2)The 27-yr cross validation of the MNPI and NPI AEC schemes indicated that the performance of the former was better than that of the latter and the traditional SEC scheme, as measured in terms of ACC and RMSE. The CGCM error can be partly forecast by using the analog information extracted from historical data.

3)The 7-yr(2003–2009)independent sample hindcasts of the RSR using the MNPI AEC scheme suggests that this scheme can effectively improve the prediction skill of regional rainfall over the MLRYR. The ACC score of this scheme was 0.47, reflecting the distinctive impact of the MNPI on the RSR over the MLRYR.

4)On the basis of weighted AEC, the degree compression of prediction error fields using EOF decomposition was introduced into the AEC scheme. The AEC was applied only to the principal components that accumulatively explained 80% of the total variance, which further improved the forecast skill of the RSR over the MLRYR; the average ACC score over the 7-yr independent sample hindcasts was 0.55. This result demonstrates the potential advantage of degree compression on the prediction of regional precipitation.

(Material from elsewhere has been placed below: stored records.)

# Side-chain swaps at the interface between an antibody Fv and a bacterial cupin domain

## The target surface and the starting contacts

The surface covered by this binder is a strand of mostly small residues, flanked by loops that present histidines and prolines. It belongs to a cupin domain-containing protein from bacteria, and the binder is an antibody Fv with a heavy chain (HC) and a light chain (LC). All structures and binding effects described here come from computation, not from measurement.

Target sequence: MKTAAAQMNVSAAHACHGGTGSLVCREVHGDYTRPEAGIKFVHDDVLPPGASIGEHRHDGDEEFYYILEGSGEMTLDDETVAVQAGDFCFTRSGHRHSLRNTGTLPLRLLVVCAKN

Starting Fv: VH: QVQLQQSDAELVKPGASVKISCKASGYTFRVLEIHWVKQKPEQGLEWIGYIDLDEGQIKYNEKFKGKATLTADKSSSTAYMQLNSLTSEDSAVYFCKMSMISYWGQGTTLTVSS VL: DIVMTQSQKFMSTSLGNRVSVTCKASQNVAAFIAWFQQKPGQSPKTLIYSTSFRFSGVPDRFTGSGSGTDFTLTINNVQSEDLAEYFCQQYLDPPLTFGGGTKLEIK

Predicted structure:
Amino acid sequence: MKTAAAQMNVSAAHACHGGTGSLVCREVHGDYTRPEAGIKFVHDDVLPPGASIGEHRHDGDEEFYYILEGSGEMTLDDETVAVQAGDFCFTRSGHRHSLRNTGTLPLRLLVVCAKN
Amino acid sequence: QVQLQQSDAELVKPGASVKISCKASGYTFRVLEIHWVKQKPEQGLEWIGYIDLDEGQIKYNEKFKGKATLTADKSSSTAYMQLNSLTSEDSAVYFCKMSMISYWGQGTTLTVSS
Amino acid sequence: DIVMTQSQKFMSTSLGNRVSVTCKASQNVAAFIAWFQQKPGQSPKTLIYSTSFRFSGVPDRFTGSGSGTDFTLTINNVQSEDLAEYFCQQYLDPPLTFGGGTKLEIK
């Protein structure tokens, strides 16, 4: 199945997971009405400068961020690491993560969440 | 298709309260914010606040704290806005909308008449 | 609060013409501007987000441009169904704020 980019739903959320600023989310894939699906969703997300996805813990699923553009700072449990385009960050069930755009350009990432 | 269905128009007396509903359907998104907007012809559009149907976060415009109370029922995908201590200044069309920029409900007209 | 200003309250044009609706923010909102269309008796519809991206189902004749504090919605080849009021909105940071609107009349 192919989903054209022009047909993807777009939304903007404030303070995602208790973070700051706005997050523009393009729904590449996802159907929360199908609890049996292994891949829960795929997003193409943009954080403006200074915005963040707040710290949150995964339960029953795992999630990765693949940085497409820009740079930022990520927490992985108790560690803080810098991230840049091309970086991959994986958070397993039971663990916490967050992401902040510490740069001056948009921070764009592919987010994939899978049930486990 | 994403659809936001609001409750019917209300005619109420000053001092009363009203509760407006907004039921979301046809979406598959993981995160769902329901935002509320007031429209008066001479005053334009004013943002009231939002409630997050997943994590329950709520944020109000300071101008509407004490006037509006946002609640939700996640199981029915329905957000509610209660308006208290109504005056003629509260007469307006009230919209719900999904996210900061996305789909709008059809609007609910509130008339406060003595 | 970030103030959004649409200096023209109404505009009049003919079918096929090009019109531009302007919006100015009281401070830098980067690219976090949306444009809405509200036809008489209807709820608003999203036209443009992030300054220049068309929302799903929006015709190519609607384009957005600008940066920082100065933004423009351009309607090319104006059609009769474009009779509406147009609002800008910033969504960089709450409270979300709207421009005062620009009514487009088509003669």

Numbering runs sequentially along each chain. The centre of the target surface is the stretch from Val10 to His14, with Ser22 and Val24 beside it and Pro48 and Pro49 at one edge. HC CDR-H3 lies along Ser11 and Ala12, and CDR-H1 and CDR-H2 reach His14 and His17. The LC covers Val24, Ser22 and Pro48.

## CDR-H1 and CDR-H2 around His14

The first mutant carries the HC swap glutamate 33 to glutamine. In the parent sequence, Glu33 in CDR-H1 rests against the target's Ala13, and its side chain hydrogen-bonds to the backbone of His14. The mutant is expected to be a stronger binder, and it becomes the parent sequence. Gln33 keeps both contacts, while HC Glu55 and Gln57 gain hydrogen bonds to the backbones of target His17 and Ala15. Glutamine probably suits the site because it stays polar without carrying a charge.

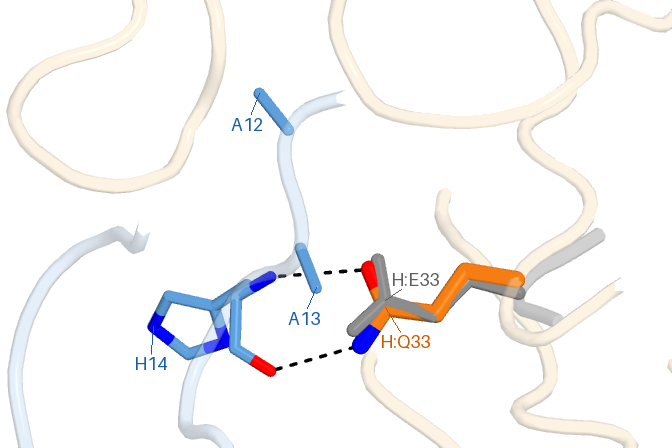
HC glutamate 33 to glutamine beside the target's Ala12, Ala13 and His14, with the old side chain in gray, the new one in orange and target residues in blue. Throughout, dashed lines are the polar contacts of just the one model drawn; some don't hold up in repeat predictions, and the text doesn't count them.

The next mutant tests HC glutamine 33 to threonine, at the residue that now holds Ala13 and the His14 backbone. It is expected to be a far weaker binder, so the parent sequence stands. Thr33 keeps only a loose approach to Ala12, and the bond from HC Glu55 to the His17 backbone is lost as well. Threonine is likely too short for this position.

The forecast of the RSR prediction error using the MNPI and further development of the CGCM AEC scheme over the MLRYR were also investigated in this study. The results show that the new scheme can significantly improve the RSR prediction skill. However, only a single early-stage factor was used in the AEC scheme. The special cases dominated by abnormal factors in the early stage were not tested, which might have a distinct effect on regional precipitation. These problems need to be further investigated in future research. In addition, the Euclidean distance-weighted mean and the degree compression used in this study might have potential application values and need to be further verified in future studies.